74      A Comissão afirma ainda que o documento essencial para fins de aplicação do artigo 4.° do Regulamento Interno do Comité do Código Aduaneiro, a saber, o seu projecto de decisão negativa, foi transmitido dentro dos prazos aos membros do grupo de peritos. Estes receberam também, em 23 de Setembro de 2002, as cartas ditas dos direitos de defesa enviadas à recorrente em 9 e 10 de Setembro de 2002.

75      Por outro lado, ainda que se considerasse que o prazo de catorze dias estabelecido no artigo 4.°, n.° 1, do Regulamento Interno do Comité do Código Aduaneiro não foi respeitado, esse prazo representa a regra geral, podendo ser reduzido em caso de urgência, nos termos do artigo 4.°, n.os 2 e 3, do mesmo regulamento interno. Ora, houve urgência no caso em apreço devido à necessidade de a Comissão adoptar as decisões controvertidas no prazo fixado pelo artigo 907.°, segundo parágrafo, do regulamento de aplicação, uma vez que a falta de resposta no referido prazo equivalia a aceitação do pedido da recorrente.

76      Além disso, a recorrente não demonstra em que é que os seus direitos seriam afectados pela transmissão tardia da sua carta de 11 de Outubro de 2002. Nestas condições, não se verifica qualquer violação do artigo 4.°, n.° 1, do Regulamento Interno do Comité do Código Aduaneiro.

–       Apreciação do Tribunal

77      Sem que seja necessário decidir sobre a questão de saber se a resposta da recorrente de 11 de Outubro de 2002 às cartas da Comissão de 9 e 10 de Setembro de 2002 constitui um documento de trabalho na acepção do artigo 4.°, n.° 1, do Regulamento Interno do Comité do Código Aduaneiro nem sobre se havia uma situação de urgência na acepção dos n.os 2 e 3 do referido artigo, há que observar que resulta do processo que os membros do grupo de peritos dispuseram de treze dias (de 6 a 18 de Novembro de 2002) para tomar conhecimento da resposta da recorrente.

78      Quanto ao acórdão Alemanha/Comissão, n.° 69, supra, invocado pela recorrente, basta observar que, não sendo o grupo de peritos um comité de regulamentação, a solução contida nesse acórdão não se aplica nos presentes processos.

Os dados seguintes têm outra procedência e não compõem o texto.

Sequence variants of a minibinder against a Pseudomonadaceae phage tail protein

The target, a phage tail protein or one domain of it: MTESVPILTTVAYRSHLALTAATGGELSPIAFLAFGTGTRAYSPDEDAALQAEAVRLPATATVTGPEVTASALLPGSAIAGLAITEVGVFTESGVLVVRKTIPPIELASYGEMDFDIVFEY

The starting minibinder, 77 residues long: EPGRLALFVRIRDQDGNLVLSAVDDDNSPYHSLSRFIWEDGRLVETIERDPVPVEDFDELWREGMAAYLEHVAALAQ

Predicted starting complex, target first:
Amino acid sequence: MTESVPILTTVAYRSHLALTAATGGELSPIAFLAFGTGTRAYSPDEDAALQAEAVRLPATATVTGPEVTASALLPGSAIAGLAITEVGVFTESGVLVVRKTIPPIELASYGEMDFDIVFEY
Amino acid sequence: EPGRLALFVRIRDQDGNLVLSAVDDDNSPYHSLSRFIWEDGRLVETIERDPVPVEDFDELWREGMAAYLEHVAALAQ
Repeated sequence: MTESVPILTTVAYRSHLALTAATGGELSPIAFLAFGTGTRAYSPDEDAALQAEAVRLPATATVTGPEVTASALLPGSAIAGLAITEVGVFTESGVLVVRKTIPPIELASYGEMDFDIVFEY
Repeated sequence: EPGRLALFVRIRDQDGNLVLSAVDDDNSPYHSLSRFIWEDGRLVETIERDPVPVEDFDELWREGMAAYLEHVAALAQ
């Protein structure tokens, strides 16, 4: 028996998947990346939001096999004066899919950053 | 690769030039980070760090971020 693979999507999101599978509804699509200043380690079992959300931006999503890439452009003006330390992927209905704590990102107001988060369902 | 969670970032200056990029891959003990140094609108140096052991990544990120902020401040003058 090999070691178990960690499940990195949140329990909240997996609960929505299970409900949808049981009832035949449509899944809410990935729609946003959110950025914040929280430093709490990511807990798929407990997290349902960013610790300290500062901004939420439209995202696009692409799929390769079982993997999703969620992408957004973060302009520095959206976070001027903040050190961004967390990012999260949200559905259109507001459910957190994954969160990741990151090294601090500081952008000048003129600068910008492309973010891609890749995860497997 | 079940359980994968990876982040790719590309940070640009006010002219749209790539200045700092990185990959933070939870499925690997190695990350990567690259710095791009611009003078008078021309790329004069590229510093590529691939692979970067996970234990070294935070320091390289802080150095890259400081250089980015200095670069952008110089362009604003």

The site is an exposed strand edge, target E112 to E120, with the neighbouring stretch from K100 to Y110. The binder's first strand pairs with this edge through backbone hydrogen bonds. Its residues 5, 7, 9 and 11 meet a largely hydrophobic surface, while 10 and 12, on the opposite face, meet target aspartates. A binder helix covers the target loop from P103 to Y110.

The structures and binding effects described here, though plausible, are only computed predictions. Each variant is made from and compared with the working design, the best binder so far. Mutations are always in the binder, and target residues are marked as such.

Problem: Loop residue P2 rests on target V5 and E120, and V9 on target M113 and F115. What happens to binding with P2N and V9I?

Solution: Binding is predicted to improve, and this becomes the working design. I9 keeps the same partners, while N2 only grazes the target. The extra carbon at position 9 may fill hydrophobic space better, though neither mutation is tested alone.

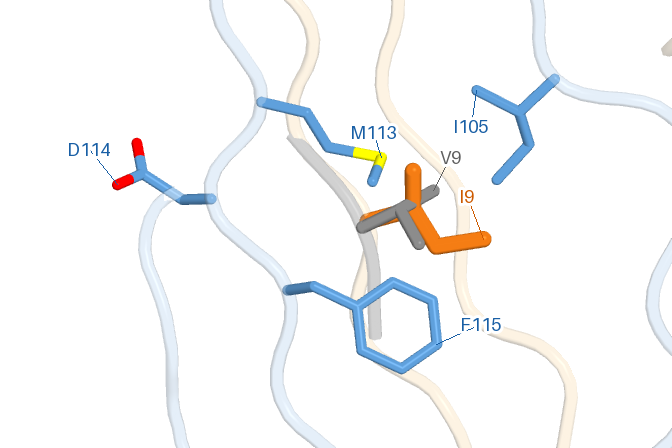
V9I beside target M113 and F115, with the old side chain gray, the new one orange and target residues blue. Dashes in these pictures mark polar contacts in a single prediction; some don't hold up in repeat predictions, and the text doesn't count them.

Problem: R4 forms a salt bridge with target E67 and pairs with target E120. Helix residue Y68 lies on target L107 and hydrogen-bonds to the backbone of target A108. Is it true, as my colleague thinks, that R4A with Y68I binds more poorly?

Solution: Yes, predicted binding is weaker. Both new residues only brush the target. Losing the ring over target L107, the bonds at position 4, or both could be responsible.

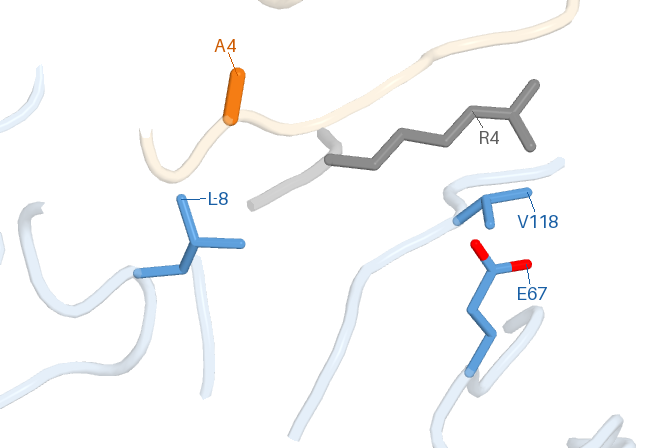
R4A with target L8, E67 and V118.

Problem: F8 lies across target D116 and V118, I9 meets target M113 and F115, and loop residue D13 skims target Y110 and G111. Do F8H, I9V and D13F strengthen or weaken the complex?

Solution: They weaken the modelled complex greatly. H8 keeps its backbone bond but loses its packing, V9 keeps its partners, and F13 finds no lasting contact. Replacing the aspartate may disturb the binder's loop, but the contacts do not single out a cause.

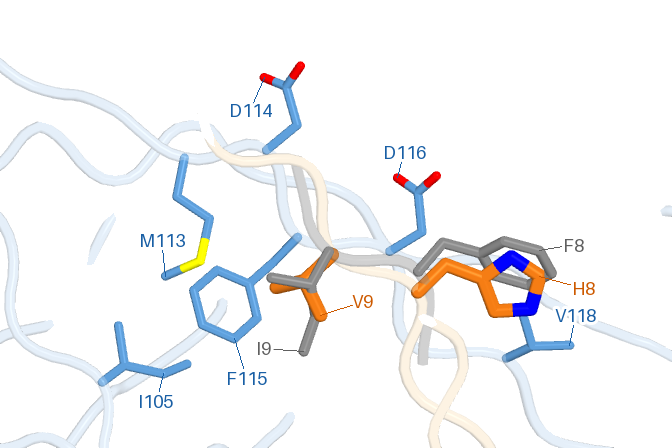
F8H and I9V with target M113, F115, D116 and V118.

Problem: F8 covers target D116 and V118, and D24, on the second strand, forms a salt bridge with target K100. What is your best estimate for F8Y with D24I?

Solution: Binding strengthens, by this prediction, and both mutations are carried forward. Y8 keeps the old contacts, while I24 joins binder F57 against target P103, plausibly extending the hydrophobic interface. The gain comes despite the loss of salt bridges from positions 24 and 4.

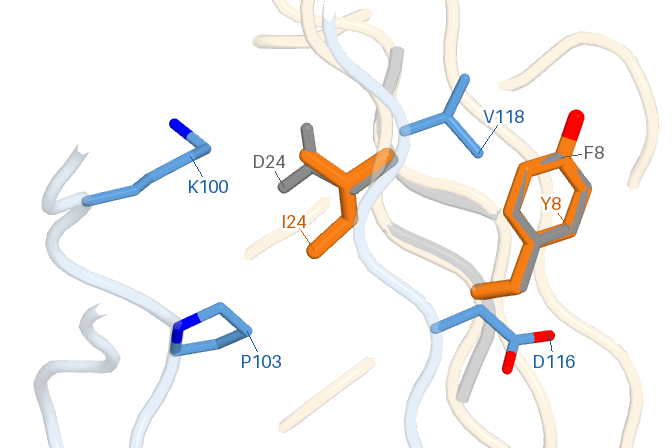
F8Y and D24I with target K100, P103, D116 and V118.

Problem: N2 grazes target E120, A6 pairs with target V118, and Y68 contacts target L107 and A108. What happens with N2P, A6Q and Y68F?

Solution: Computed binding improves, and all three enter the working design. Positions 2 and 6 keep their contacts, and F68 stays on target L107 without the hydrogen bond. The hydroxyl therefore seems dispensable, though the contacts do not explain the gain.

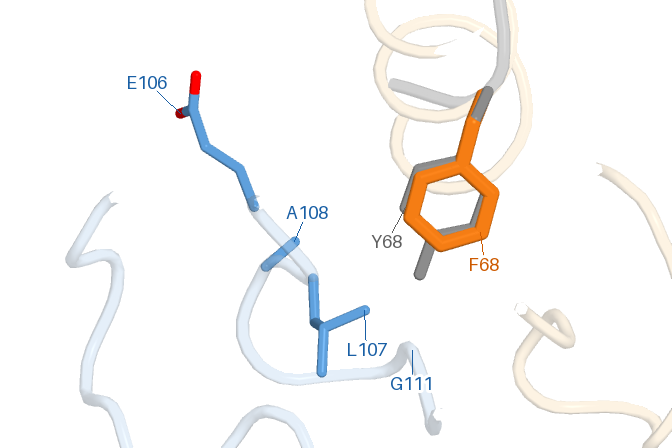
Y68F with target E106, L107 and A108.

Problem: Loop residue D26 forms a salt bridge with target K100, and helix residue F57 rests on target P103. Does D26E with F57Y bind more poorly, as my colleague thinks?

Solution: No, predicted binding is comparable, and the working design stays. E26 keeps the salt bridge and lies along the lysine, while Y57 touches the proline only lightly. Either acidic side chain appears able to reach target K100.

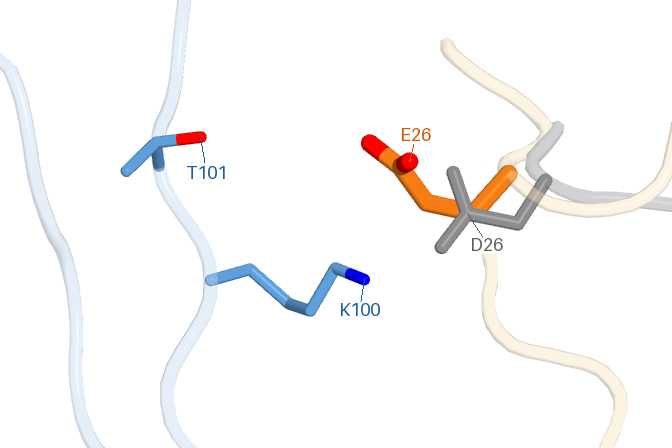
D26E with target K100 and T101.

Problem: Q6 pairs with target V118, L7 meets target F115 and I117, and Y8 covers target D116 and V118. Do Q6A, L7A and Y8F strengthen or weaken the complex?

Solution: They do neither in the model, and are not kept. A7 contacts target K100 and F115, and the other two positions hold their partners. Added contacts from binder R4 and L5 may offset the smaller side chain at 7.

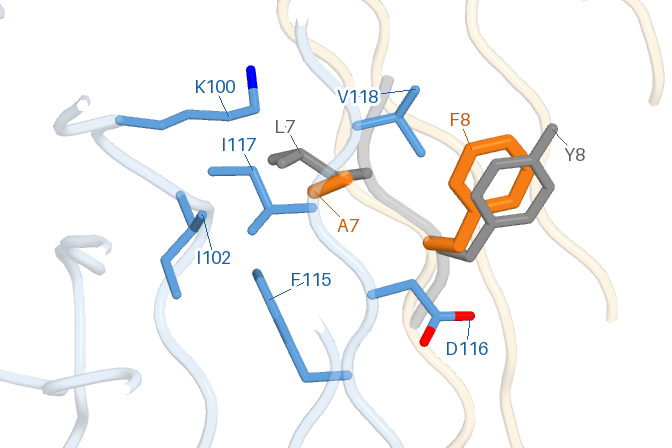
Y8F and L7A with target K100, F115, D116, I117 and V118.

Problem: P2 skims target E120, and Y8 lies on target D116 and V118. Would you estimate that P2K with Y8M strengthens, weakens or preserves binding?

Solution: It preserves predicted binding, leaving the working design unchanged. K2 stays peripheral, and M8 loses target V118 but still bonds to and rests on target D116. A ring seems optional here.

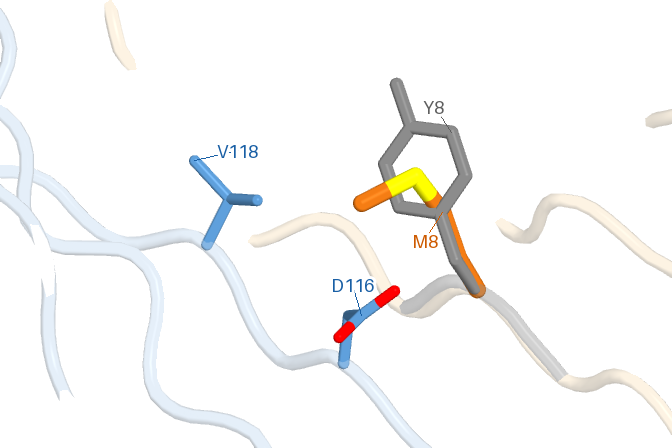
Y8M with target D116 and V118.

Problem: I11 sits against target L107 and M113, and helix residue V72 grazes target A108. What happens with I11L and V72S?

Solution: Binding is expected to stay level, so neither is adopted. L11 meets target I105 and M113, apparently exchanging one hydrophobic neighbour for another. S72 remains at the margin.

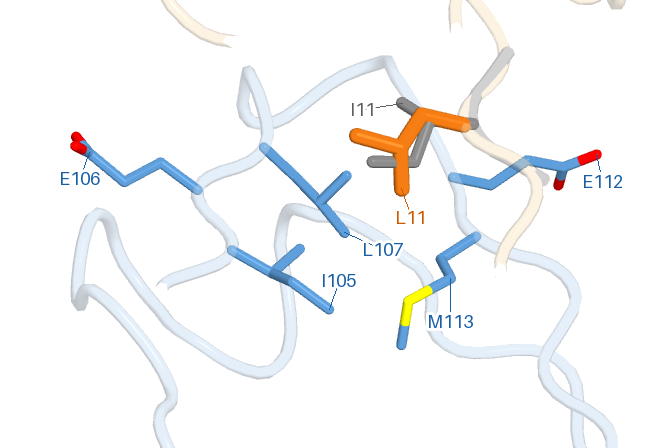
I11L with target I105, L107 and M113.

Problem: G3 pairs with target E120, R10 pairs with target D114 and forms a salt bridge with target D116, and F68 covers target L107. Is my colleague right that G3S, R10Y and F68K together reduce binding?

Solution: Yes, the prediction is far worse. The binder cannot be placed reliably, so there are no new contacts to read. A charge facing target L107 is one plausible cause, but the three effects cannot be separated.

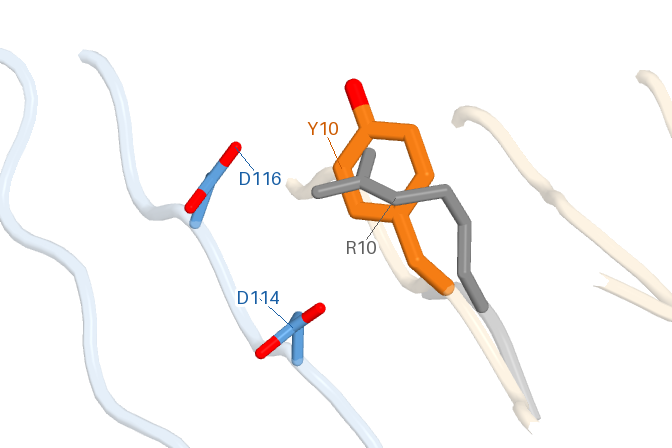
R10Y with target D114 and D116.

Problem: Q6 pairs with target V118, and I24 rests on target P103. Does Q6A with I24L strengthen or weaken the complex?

79      De resto, há que indicar que o artigo 4.°, n.° 1, do Regulamento Interno do Comité do Código Aduaneiro tem por objectivo assegurar o funcionamento interno do referido comité no pleno respeito das prerrogativas dos seus membros. Daqui resulta que as pessoas singulares ou colectivas não podem invocar pretensas violações desse regulamento, que não se destina a assegurar a protecção dos particulares (v., neste sentido, acórdão Nakajima/Conselho, n.° 73, supra, n.os 49 a 51). Ora, sendo a recorrente um terceiro, contrariamente à Alemanha no acórdão Alemanha/Comissão, n.° 69, supra, a solução resultante do referido acórdão não pode, também por esta razão, aplicar‑se no caso em apreço.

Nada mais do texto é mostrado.